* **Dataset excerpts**
BEGIN
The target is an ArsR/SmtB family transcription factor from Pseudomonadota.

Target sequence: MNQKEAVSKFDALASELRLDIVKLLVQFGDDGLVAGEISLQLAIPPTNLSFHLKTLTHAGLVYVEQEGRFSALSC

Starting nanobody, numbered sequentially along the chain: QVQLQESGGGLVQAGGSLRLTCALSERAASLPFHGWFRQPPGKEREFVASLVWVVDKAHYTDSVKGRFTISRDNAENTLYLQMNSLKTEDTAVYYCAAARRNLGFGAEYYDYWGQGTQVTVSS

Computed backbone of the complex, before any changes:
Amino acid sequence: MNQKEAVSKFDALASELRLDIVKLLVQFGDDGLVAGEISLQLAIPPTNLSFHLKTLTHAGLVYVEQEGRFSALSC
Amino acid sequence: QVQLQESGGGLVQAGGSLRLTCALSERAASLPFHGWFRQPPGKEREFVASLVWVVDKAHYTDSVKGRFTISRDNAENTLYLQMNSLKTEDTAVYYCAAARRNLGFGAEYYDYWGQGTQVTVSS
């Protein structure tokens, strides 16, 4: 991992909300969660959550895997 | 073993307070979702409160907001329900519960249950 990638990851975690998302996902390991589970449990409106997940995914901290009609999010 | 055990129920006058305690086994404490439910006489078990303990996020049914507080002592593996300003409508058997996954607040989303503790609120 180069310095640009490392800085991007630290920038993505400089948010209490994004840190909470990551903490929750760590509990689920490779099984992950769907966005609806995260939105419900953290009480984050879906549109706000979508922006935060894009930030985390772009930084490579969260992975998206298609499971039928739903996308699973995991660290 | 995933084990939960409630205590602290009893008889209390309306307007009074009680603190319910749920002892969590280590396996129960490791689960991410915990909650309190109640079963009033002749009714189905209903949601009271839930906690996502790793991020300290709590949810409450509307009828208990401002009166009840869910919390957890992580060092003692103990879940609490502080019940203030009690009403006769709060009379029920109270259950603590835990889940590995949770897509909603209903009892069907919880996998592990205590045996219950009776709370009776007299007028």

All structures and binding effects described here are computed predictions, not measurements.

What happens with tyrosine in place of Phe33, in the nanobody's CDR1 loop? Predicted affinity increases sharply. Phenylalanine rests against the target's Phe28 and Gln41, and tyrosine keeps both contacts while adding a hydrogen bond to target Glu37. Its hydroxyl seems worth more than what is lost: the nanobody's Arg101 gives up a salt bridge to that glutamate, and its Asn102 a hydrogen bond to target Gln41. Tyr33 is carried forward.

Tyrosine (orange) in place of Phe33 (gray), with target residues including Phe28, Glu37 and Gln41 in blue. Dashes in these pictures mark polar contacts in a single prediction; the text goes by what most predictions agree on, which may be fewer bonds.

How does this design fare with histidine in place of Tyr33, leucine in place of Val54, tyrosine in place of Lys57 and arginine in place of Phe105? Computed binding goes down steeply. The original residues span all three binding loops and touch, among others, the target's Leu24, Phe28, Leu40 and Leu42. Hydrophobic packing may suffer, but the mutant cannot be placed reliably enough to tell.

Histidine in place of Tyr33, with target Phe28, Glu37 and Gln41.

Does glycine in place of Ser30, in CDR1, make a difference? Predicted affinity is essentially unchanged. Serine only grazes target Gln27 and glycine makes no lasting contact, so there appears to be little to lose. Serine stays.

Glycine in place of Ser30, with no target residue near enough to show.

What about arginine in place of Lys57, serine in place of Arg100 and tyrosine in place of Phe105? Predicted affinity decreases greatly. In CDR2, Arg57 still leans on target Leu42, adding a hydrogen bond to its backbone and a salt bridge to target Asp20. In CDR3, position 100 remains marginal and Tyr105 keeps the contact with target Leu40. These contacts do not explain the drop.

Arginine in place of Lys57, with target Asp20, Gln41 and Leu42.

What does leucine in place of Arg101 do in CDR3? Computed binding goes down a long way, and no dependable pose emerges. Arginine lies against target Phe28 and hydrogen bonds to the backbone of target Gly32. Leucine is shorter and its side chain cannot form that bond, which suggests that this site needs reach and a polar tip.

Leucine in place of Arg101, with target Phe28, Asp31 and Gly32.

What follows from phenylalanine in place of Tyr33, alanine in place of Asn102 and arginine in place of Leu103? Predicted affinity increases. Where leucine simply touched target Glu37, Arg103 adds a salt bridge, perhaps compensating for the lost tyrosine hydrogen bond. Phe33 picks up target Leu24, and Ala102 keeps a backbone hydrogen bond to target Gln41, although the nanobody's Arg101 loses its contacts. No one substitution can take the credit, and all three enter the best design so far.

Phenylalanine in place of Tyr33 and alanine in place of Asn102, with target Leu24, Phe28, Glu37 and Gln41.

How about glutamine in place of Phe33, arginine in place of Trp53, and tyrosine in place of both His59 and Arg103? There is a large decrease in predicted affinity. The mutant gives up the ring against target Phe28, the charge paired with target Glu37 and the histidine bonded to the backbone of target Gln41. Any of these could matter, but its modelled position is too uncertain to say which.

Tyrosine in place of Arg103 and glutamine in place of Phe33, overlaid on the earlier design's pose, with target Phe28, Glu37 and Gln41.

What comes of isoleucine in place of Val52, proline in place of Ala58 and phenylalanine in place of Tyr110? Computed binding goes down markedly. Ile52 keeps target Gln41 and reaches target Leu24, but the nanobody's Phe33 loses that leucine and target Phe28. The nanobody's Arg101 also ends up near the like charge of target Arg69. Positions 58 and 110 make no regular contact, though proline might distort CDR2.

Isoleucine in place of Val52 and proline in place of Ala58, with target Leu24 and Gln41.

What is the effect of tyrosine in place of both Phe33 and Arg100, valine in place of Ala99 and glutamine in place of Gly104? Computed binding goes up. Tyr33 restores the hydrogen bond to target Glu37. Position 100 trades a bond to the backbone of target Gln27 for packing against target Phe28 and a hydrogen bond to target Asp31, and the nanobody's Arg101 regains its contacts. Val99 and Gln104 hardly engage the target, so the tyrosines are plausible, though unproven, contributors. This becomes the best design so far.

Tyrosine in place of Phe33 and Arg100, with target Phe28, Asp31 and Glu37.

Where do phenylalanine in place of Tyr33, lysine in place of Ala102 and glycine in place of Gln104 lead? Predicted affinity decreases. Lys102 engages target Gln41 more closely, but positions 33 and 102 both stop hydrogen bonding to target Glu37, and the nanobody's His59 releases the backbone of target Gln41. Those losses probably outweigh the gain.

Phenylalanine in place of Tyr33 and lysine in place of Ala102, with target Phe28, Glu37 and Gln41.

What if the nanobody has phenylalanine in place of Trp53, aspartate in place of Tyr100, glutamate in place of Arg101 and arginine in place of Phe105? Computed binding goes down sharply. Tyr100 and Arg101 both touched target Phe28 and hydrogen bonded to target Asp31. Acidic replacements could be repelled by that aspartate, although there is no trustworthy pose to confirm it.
END
* **To do**
Copy every line above in which the string "glutamate" shows up.

* **Task response**
What happens with tyrosine in place of Phe33, in the nanobody's CDR1 loop? Predicted affinity increases sharply. Phenylalanine rests against the target's Phe28 and Gln41, and tyrosine keeps both contacts while adding a hydrogen bond to target Glu37. Its hydroxyl seems worth more than what is lost: the nanobody's Arg101 gives up a salt bridge to that glutamate, and its Asn102 a hydrogen bond to target Gln41. Tyr33 is carried forward.
What if the nanobody has phenylalanine in place of Trp53, aspartate in place of Tyr100, glutamate in place of Arg101 and arginine in place of Phe105? Computed binding goes down sharply. Tyr100 and Arg101 both touched target Phe28 and hydrogen bonded to target Asp31. Acidic replacements could be repelled by that aspartate, although there is no trustworthy pose to confirm it.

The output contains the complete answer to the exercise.